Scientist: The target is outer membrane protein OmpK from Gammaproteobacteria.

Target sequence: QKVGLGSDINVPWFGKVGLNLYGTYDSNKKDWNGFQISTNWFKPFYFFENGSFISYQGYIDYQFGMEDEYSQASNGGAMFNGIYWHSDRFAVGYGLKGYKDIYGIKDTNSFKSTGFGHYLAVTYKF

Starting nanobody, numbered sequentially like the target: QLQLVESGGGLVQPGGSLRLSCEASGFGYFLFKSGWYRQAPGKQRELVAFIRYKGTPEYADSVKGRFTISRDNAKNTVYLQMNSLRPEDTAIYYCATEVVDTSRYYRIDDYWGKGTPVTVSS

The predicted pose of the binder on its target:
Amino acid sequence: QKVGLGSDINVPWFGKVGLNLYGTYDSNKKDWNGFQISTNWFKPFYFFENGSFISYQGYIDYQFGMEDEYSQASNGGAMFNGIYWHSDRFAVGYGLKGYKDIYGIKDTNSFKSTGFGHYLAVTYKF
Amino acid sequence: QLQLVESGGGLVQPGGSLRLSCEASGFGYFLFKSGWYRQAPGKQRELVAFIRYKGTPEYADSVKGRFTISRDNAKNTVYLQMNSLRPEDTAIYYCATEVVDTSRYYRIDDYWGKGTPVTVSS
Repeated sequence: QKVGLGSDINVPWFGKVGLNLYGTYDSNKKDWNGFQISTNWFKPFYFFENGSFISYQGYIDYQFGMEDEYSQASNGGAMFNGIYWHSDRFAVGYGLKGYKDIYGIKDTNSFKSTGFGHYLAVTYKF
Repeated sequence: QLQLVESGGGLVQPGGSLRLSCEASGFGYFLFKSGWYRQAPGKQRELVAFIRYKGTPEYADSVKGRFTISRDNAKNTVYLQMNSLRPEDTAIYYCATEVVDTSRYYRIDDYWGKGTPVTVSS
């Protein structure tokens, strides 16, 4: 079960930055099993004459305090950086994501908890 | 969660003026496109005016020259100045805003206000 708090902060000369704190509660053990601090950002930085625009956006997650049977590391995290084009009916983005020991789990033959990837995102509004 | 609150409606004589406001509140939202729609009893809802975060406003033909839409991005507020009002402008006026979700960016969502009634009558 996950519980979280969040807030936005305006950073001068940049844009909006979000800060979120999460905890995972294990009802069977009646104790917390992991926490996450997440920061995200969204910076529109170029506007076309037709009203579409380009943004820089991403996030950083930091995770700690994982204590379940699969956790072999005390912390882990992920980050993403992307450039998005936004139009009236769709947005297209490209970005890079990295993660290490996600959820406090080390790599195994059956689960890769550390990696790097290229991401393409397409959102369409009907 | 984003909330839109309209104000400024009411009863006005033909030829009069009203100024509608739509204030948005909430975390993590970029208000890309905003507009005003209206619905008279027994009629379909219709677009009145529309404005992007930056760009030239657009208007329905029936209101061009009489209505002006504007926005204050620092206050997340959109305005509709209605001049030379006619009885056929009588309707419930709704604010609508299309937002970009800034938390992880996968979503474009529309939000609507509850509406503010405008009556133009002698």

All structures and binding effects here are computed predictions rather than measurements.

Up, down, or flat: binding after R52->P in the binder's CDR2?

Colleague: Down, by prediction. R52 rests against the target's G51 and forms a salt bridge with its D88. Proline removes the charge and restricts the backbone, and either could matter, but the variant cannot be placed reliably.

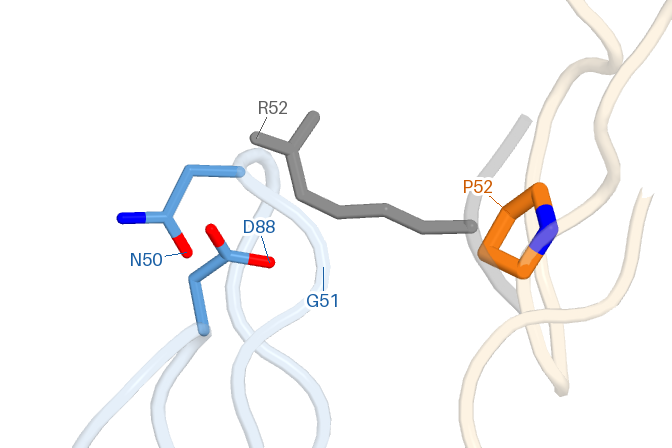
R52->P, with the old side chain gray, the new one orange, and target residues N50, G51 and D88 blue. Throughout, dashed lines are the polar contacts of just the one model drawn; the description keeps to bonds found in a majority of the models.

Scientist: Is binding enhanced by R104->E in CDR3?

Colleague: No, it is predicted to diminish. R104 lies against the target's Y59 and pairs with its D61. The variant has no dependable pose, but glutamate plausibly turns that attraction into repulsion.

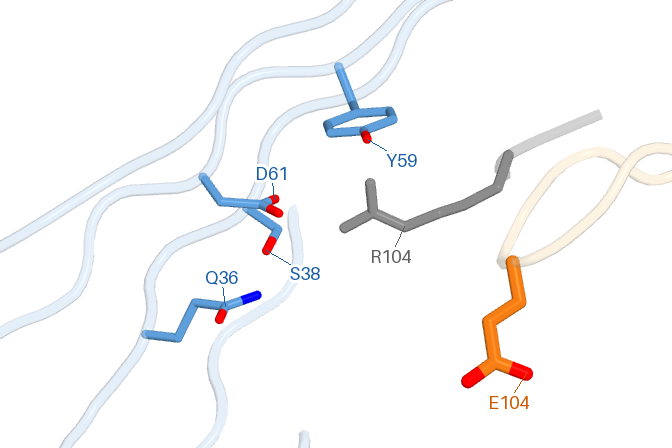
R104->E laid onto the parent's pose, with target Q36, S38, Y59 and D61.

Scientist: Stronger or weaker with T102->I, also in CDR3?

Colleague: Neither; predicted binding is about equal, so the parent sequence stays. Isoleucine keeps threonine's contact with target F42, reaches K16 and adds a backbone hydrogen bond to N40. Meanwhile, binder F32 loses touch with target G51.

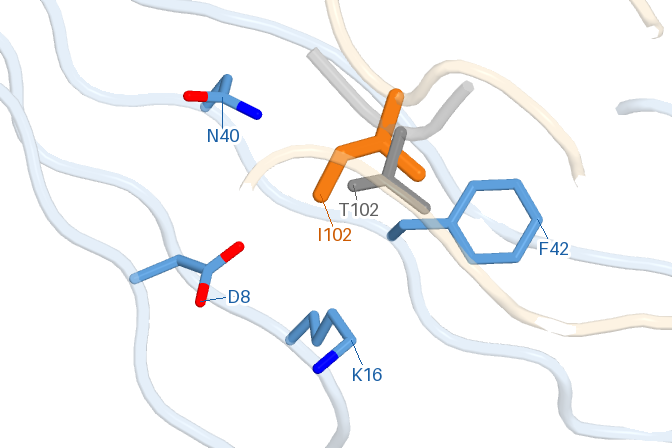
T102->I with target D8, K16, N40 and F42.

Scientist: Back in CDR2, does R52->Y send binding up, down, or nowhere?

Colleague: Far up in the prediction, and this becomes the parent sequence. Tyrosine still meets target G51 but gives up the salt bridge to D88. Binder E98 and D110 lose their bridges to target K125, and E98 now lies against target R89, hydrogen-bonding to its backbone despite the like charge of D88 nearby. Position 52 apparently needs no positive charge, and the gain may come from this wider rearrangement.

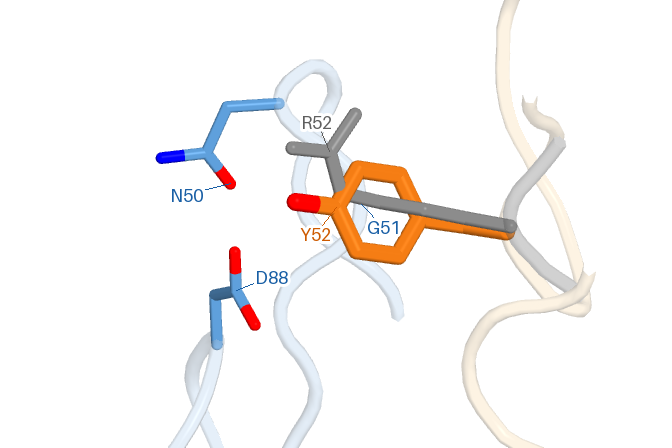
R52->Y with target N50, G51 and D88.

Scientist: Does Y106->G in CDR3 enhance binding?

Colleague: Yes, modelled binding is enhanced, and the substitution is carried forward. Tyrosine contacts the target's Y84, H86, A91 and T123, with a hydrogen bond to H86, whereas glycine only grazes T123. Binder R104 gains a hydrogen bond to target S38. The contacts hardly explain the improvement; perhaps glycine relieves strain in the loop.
*-*-*
Lines containing the string "with" are the ones to copy from the entries above.

Colleague: Down, by prediction. R52 rests against the target's G51 and forms a salt bridge with its D88. Proline removes the charge and restricts the backbone, and either could matter, but the variant cannot be placed reliably.
R52->P, with the old side chain gray, the new one orange, and target residues N50, G51 and D88 blue. Throughout, dashed lines are the polar contacts of just the one model drawn; the description keeps to bonds found in a majority of the models.
Colleague: No, it is predicted to diminish. R104 lies against the target's Y59 and pairs with its D61. The variant has no dependable pose, but glutamate plausibly turns that attraction into repulsion.
R104->E laid onto the parent's pose, with target Q36, S38, Y59 and D61.
Scientist: Stronger or weaker with T102->I, also in CDR3?
Colleague: Neither; predicted binding is about equal, so the parent sequence stays. Isoleucine keeps threonine's contact with target F42, reaches K16 and adds a backbone hydrogen bond to N40. Meanwhile, binder F32 loses touch with target G51.
T102->I with target D8, K16, N40 and F42.
R52->Y with target N50, G51 and D88.
Colleague: Yes, modelled binding is enhanced, and the substitution is carried forward. Tyrosine contacts the target's Y84, H86, A91 and T123, with a hydrogen bond to H86, whereas glycine only grazes T123. Binder R104 gains a hydrogen bond to target S38. The contacts hardly explain the improvement; perhaps glycine relieves strain in the loop.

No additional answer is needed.